"""

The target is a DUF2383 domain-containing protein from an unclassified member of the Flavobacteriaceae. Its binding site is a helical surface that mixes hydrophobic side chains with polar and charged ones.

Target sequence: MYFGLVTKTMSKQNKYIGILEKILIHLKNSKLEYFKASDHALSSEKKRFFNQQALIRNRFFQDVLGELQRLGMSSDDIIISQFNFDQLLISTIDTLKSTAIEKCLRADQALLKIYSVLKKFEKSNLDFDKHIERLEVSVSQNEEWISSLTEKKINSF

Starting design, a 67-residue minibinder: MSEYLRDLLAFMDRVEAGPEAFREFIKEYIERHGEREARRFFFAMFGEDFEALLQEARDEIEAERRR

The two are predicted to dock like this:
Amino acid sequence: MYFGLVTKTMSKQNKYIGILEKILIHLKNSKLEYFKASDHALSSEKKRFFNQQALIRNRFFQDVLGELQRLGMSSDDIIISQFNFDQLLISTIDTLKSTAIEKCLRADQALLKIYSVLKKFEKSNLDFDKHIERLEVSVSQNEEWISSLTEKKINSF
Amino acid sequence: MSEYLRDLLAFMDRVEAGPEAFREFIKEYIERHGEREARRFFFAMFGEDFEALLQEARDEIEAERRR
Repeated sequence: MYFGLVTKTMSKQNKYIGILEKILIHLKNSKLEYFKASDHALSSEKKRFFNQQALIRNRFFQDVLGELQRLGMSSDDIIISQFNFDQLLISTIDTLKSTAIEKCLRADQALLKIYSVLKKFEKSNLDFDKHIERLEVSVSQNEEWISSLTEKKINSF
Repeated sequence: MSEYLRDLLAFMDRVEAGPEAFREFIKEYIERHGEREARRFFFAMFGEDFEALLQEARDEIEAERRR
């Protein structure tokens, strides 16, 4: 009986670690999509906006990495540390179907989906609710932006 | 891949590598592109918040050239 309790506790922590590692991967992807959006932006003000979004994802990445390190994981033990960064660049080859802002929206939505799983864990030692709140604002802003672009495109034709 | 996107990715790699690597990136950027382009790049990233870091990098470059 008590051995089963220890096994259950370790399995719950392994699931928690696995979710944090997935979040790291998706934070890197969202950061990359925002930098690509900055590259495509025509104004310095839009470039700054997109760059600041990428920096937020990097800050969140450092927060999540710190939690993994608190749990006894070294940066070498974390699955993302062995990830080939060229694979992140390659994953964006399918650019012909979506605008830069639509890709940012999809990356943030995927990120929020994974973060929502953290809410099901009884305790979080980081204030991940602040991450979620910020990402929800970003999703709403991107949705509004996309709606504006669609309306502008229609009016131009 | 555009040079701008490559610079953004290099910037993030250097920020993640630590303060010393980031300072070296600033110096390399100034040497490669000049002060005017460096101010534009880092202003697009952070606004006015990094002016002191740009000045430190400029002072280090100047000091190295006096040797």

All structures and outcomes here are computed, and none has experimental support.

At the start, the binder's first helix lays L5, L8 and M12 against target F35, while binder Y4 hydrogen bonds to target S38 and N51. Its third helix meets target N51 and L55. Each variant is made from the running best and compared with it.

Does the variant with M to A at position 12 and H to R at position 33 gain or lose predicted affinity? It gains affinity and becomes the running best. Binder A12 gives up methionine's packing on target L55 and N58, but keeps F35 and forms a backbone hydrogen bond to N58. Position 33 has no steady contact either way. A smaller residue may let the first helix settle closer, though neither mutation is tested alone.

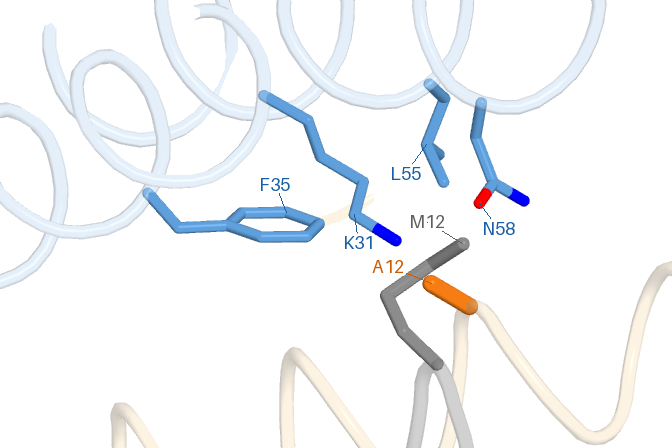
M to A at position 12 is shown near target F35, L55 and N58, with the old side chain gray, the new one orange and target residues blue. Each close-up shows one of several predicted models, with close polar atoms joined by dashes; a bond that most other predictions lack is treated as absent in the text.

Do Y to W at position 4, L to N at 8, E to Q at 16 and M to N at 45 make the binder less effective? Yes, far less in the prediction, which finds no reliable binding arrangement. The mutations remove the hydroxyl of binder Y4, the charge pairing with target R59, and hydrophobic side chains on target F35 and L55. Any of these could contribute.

"""

◆ ACTIVITY ◆
Retype the whole listing word for word. Skip the pictures.

◆ WRITTEN REPLY ◆
The target is a DUF2383 domain-containing protein from an unclassified member of the Flavobacteriaceae. Its binding site is a helical surface that mixes hydrophobic side chains with polar and charged ones.

Target sequence: MYFGLVTKTMSKQNKYIGILEKILIHLKNSKLEYFKASDHALSSEKKRFFNQQALIRNRFFQDVLGELQRLGMSSDDIIISQFNFDQLLISTIDTLKSTAIEKCLRADQALLKIYSVLKKFEKSNLDFDKHIERLEVSVSQNEEWISSLTEKKINSF

Starting design, a 67-residue minibinder: MSEYLRDLLAFMDRVEAGPEAFREFIKEYIERHGEREARRFFFAMFGEDFEALLQEARDEIEAERRR

The two are predicted to dock like this:
Amino acid sequence: MYFGLVTKTMSKQNKYIGILEKILIHLKNSKLEYFKASDHALSSEKKRFFNQQALIRNRFFQDVLGELQRLGMSSDDIIISQFNFDQLLISTIDTLKSTAIEKCLRADQALLKIYSVLKKFEKSNLDFDKHIERLEVSVSQNEEWISSLTEKKINSF
Amino acid sequence: MSEYLRDLLAFMDRVEAGPEAFREFIKEYIERHGEREARRFFFAMFGEDFEALLQEARDEIEAERRR
Repeated sequence: MYFGLVTKTMSKQNKYIGILEKILIHLKNSKLEYFKASDHALSSEKKRFFNQQALIRNRFFQDVLGELQRLGMSSDDIIISQFNFDQLLISTIDTLKSTAIEKCLRADQALLKIYSVLKKFEKSNLDFDKHIERLEVSVSQNEEWISSLTEKKINSF
Repeated sequence: MSEYLRDLLAFMDRVEAGPEAFREFIKEYIERHGEREARRFFFAMFGEDFEALLQEARDEIEAERRR
């Protein structure tokens, strides 16, 4: 009986670690999509906006990495540390179907989906609710932006 | 891949590598592109918040050239 309790506790922590590692991967992807959006932006003000979004994802990445390190994981033990960064660049080859802002929206939505799983864990030692709140604002802003672009495109034709 | 996107990715790699690597990136950027382009790049990233870091990098470059 008590051995089963220890096994259950370790399995719950392994699931928690696995979710944090997935979040790291998706934070890197969202950061990359925002930098690509900055590259495509025509104004310095839009470039700054997109760059600041990428920096937020990097800050969140450092927060999540710190939690993994608190749990006894070294940066070498974390699955993302062995990830080939060229694979992140390659994953964006399918650019012909979506605008830069639509890709940012999809990356943030995927990120929020994974973060929502953290809410099901009884305790979080980081204030991940602040991450979620910020990402929800970003999703709403991107949705509004996309709606504006669609309306502008229609009016131009 | 555009040079701008490559610079953004290099910037993030250097920020993640630590303060010393980031300072070296600033110096390399100034040497490669000049002060005017460096101010534009880092202003697009952070606004006015990094002016002191740009000045430190400029002072280090100047000091190295006096040797």

All structures and outcomes here are computed, and none has experimental support.

At the start, the binder's first helix lays L5, L8 and M12 against target F35, while binder Y4 hydrogen bonds to target S38 and N51. Its third helix meets target N51 and L55. Each variant is made from the running best and compared with it.

Does the variant with M to A at position 12 and H to R at position 33 gain or lose predicted affinity? It gains affinity and becomes the running best. Binder A12 gives up methionine's packing on target L55 and N58, but keeps F35 and forms a backbone hydrogen bond to N58. Position 33 has no steady contact either way. A smaller residue may let the first helix settle closer, though neither mutation is tested alone.

M to A at position 12 is shown near target F35, L55 and N58, with the old side chain gray, the new one orange and target residues blue. Each close-up shows one of several predicted models, with close polar atoms joined by dashes; a bond that most other predictions lack is treated as absent in the text.

Do Y to W at position 4, L to N at 8, E to Q at 16 and M to N at 45 make the binder less effective? Yes, far less in the prediction, which finds no reliable binding arrangement. The mutations remove the hydroxyl of binder Y4, the charge pairing with target R59, and hydrophobic side chains on target F35 and L55. Any of these could contribute.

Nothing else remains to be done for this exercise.